SOURCE INFORMATION ::
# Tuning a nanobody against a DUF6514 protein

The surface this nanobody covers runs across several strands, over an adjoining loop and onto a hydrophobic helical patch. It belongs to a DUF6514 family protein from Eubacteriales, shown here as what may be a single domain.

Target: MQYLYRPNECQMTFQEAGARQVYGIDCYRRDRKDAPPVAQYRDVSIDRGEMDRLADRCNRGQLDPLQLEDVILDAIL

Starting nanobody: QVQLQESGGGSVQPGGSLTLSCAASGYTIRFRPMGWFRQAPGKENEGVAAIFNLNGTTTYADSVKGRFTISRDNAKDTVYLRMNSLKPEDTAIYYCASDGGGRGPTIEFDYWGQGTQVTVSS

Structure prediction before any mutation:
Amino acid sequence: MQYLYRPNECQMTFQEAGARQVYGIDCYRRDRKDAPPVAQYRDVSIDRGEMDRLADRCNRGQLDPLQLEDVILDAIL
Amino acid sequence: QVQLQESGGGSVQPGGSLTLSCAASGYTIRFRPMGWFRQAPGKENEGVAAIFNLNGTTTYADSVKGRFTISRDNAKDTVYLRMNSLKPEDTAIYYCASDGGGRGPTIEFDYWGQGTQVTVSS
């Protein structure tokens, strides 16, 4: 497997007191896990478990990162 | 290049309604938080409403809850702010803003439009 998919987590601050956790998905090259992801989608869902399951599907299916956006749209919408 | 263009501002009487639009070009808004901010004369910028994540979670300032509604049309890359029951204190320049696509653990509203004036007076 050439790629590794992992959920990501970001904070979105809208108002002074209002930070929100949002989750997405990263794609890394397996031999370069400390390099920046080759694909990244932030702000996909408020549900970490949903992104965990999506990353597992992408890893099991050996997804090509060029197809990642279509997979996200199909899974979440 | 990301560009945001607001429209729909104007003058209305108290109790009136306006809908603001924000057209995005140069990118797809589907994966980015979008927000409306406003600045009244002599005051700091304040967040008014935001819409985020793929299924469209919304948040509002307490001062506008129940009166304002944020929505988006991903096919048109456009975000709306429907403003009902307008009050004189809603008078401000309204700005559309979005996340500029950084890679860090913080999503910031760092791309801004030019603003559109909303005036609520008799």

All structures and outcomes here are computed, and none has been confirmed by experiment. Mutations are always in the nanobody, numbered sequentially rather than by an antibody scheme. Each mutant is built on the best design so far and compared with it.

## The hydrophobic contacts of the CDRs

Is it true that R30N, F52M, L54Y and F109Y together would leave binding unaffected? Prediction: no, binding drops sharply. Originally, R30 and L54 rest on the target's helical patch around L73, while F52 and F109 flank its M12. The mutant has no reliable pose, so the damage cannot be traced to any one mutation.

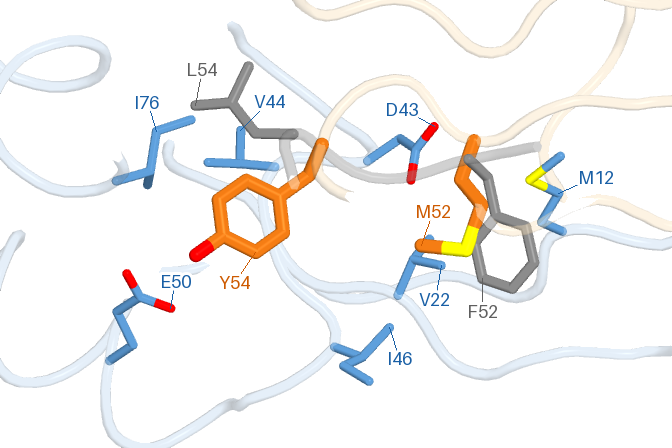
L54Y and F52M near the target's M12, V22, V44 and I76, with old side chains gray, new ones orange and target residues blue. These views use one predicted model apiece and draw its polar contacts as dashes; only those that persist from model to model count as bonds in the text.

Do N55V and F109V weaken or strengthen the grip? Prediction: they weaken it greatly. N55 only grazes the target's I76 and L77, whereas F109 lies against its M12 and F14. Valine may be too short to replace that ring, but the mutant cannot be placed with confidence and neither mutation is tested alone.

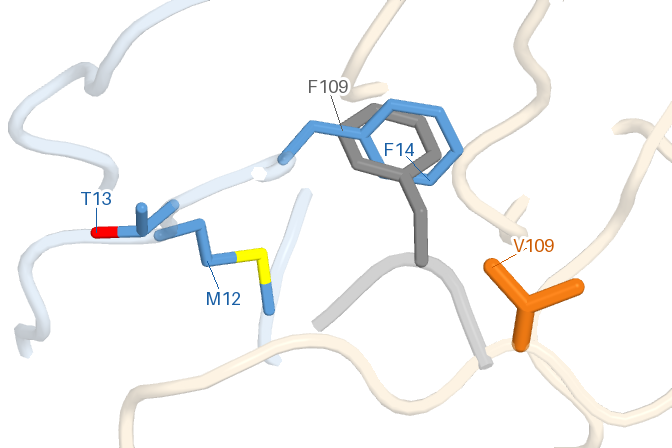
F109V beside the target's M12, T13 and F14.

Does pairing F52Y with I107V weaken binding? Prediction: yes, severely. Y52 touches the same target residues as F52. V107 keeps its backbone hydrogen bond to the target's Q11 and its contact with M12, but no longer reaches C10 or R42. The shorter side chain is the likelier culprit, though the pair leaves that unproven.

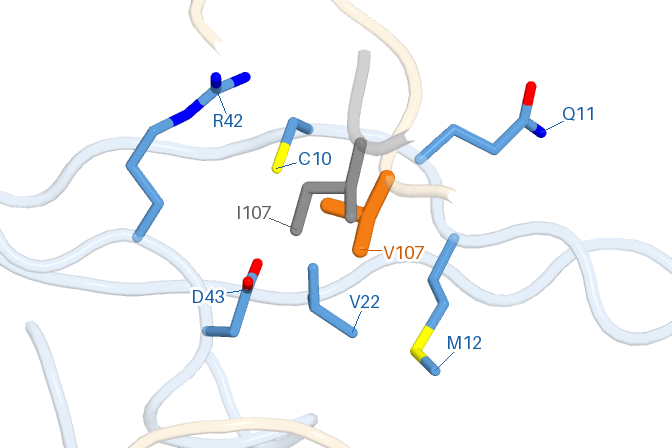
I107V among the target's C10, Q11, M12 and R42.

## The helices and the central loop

TASK STATEMENT ::
The expected output is the lines from the line that contains "Does pairing F52Y" through the last line of the material, reproduced exactly, with both ends present and pictures absent.

ANSWER ::
Does pairing F52Y with I107V weaken binding? Prediction: yes, severely. Y52 touches the same target residues as F52. V107 keeps its backbone hydrogen bond to the target's Q11 and its contact with M12, but no longer reaches C10 or R42. The shorter side chain is the likelier culprit, though the pair leaves that unproven.

I107V among the target's C10, Q11, M12 and R42.

## The helices and the central loop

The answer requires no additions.